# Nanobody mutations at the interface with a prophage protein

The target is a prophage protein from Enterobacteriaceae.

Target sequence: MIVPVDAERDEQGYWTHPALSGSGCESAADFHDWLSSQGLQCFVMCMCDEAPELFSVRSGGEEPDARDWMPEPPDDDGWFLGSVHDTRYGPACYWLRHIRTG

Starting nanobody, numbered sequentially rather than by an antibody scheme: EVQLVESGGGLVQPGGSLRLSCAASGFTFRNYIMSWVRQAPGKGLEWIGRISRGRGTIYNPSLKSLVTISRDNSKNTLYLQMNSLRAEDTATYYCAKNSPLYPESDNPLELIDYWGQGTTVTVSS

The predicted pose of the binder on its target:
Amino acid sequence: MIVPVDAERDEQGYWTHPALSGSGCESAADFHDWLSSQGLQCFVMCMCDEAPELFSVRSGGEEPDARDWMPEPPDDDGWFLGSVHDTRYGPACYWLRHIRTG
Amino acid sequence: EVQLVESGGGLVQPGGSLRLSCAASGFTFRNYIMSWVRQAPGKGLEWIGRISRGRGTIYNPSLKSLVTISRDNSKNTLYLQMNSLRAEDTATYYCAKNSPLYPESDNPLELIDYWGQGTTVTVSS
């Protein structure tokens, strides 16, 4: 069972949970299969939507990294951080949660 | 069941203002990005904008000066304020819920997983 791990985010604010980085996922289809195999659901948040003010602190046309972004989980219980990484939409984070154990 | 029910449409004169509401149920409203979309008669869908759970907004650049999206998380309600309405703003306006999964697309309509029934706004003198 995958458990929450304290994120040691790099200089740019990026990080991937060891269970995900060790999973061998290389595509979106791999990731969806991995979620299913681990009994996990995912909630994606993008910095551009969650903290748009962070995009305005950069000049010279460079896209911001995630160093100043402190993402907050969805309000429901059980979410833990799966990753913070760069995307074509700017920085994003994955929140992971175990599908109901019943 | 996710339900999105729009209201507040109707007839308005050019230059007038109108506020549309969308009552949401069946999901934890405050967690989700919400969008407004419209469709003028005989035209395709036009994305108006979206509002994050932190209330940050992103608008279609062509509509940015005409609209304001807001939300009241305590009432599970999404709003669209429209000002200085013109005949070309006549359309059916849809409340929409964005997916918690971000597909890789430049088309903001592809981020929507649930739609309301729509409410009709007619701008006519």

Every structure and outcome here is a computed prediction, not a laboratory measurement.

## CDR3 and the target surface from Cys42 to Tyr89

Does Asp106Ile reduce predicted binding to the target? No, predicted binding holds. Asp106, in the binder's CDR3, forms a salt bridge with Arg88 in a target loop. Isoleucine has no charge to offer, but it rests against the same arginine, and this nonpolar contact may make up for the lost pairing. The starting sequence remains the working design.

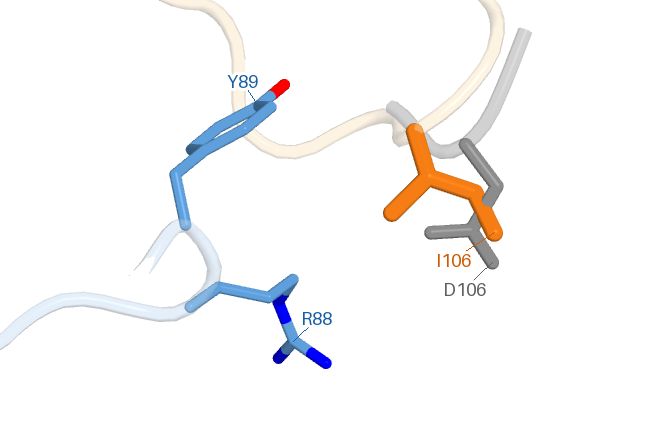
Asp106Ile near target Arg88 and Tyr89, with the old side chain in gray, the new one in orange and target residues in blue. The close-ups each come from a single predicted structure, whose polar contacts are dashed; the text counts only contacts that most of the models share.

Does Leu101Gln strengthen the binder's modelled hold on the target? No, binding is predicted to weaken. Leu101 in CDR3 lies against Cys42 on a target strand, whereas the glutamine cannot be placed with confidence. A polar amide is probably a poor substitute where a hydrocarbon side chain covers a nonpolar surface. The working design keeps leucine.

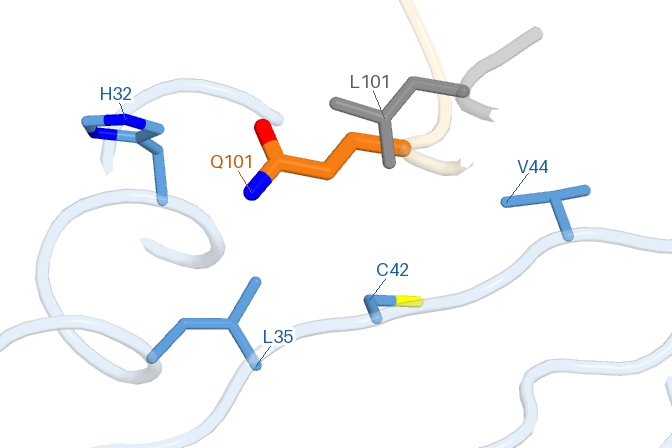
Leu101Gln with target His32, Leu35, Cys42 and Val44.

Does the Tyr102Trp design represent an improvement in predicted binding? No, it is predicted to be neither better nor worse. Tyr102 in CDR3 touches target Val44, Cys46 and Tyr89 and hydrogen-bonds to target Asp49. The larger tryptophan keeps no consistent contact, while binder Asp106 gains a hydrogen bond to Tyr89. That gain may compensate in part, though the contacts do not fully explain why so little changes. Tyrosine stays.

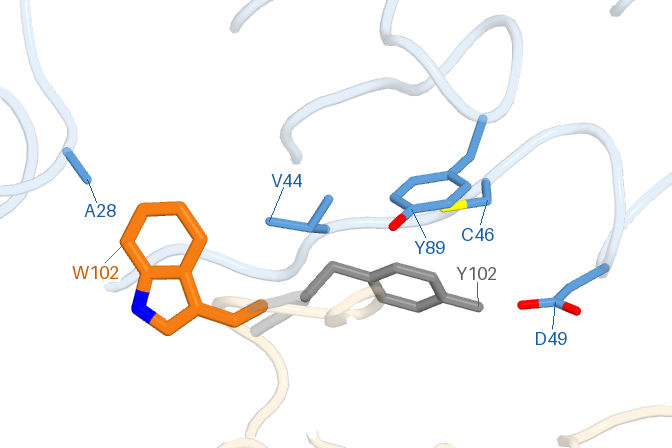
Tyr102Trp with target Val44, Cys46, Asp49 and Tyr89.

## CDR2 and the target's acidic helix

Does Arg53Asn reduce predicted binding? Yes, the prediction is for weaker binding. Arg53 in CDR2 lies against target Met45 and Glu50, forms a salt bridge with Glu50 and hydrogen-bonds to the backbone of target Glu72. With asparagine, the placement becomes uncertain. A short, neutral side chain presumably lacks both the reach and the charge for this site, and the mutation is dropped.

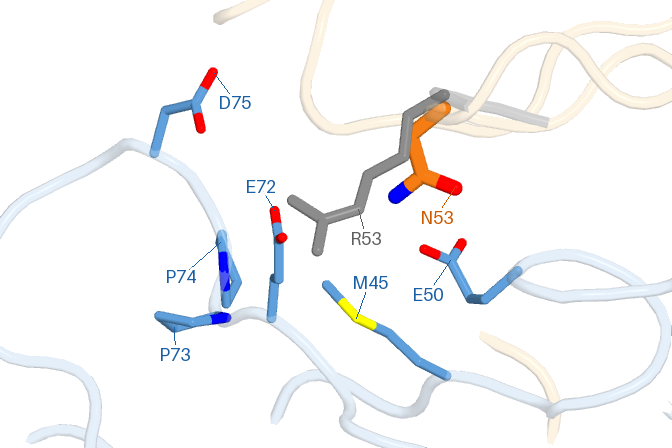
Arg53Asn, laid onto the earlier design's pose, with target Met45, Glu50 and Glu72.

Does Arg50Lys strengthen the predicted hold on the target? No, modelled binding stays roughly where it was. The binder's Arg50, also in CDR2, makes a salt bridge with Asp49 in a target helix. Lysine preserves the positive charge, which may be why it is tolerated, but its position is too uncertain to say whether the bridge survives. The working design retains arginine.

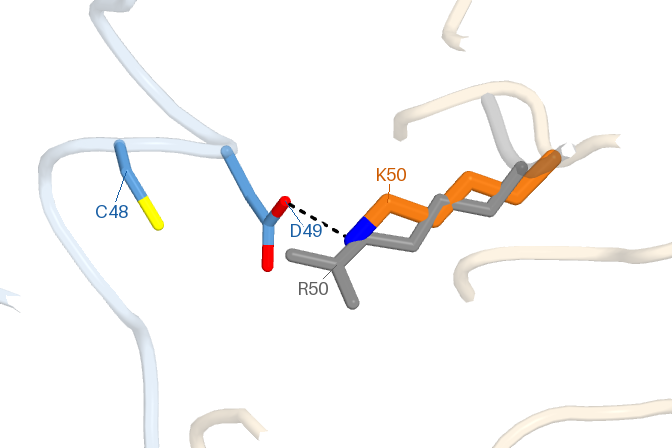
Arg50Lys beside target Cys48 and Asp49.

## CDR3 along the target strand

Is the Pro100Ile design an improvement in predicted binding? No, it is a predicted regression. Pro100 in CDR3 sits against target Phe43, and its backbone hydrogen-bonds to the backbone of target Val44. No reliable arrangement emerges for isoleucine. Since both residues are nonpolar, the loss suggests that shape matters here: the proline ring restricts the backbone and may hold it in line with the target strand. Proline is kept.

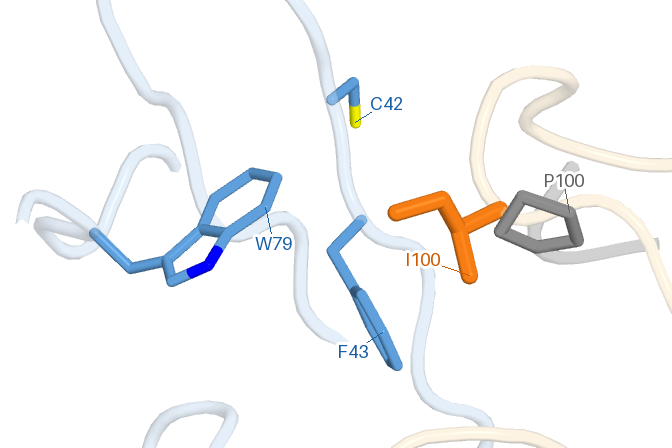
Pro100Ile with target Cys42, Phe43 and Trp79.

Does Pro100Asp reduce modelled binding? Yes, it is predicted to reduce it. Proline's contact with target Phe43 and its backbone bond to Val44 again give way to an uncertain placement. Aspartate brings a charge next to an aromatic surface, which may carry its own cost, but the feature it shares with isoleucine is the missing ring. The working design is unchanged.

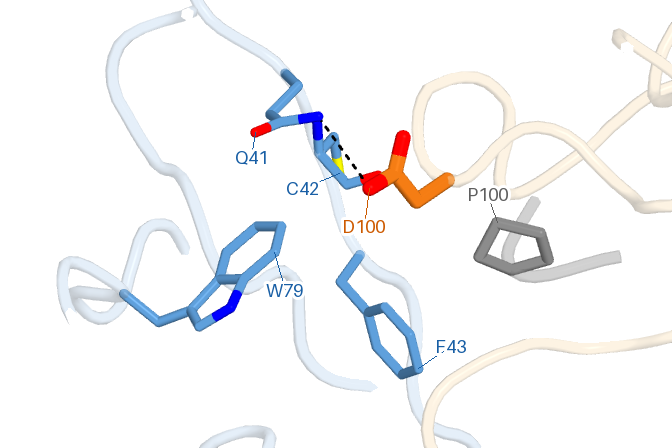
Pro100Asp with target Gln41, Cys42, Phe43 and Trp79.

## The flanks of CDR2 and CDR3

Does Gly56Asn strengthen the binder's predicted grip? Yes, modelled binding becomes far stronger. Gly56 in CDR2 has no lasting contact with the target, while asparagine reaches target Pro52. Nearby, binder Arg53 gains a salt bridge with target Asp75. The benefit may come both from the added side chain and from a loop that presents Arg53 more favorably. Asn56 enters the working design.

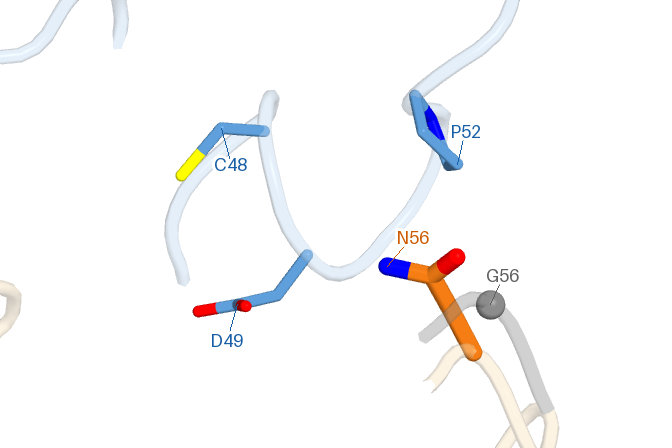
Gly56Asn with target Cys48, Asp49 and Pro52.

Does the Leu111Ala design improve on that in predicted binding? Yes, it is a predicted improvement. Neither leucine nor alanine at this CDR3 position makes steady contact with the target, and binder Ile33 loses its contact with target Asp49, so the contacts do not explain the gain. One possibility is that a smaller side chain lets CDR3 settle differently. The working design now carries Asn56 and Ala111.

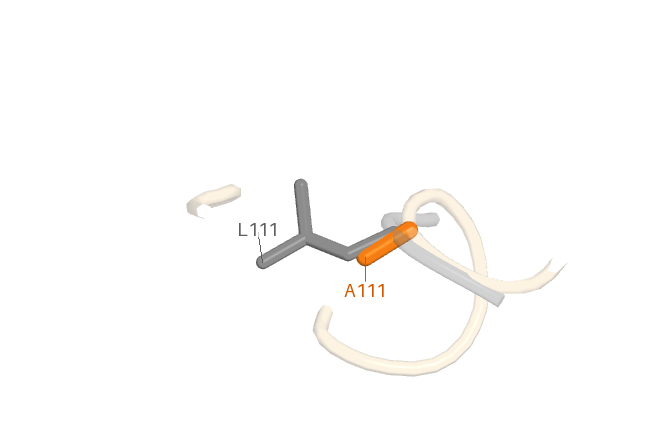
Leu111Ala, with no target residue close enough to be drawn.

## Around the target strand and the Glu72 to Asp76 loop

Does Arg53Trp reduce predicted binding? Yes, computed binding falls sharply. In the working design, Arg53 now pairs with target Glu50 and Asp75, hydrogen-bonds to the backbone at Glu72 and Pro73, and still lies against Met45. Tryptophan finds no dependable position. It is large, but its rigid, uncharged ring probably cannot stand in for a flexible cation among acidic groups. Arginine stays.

════

What this task involves: From the line containing "Is the Pro100Ile" to the last line of the listing above, transcribe each line exactly, skipping the pictures.

Your solution:
Is the Pro100Ile design an improvement in predicted binding? No, it is a predicted regression. Pro100 in CDR3 sits against target Phe43, and its backbone hydrogen-bonds to the backbone of target Val44. No reliable arrangement emerges for isoleucine. Since both residues are nonpolar, the loss suggests that shape matters here: the proline ring restricts the backbone and may hold it in line with the target strand. Proline is kept.

Pro100Ile with target Cys42, Phe43 and Trp79.

Does Pro100Asp reduce modelled binding? Yes, it is predicted to reduce it. Proline's contact with target Phe43 and its backbone bond to Val44 again give way to an uncertain placement. Aspartate brings a charge next to an aromatic surface, which may carry its own cost, but the feature it shares with isoleucine is the missing ring. The working design is unchanged.

Pro100Asp with target Gln41, Cys42, Phe43 and Trp79.

## The flanks of CDR2 and CDR3

Does Gly56Asn strengthen the binder's predicted grip? Yes, modelled binding becomes far stronger. Gly56 in CDR2 has no lasting contact with the target, while asparagine reaches target Pro52. Nearby, binder Arg53 gains a salt bridge with target Asp75. The benefit may come both from the added side chain and from a loop that presents Arg53 more favorably. Asn56 enters the working design.

Gly56Asn with target Cys48, Asp49 and Pro52.

Does the Leu111Ala design improve on that in predicted binding? Yes, it is a predicted improvement. Neither leucine nor alanine at this CDR3 position makes steady contact with the target, and binder Ile33 loses its contact with target Asp49, so the contacts do not explain the gain. One possibility is that a smaller side chain lets CDR3 settle differently. The working design now carries Asn56 and Ala111.

Leu111Ala, with no target residue close enough to be drawn.

## Around the target strand and the Glu72 to Asp76 loop

Does Arg53Trp reduce predicted binding? Yes, computed binding falls sharply. In the working design, Arg53 now pairs with target Glu50 and Asp75, hydrogen-bonds to the backbone at Glu72 and Pro73, and still lies against Met45. Tryptophan finds no dependable position. It is large, but its rigid, uncharged ring probably cannot stand in for a flexible cation among acidic groups. Arginine stays.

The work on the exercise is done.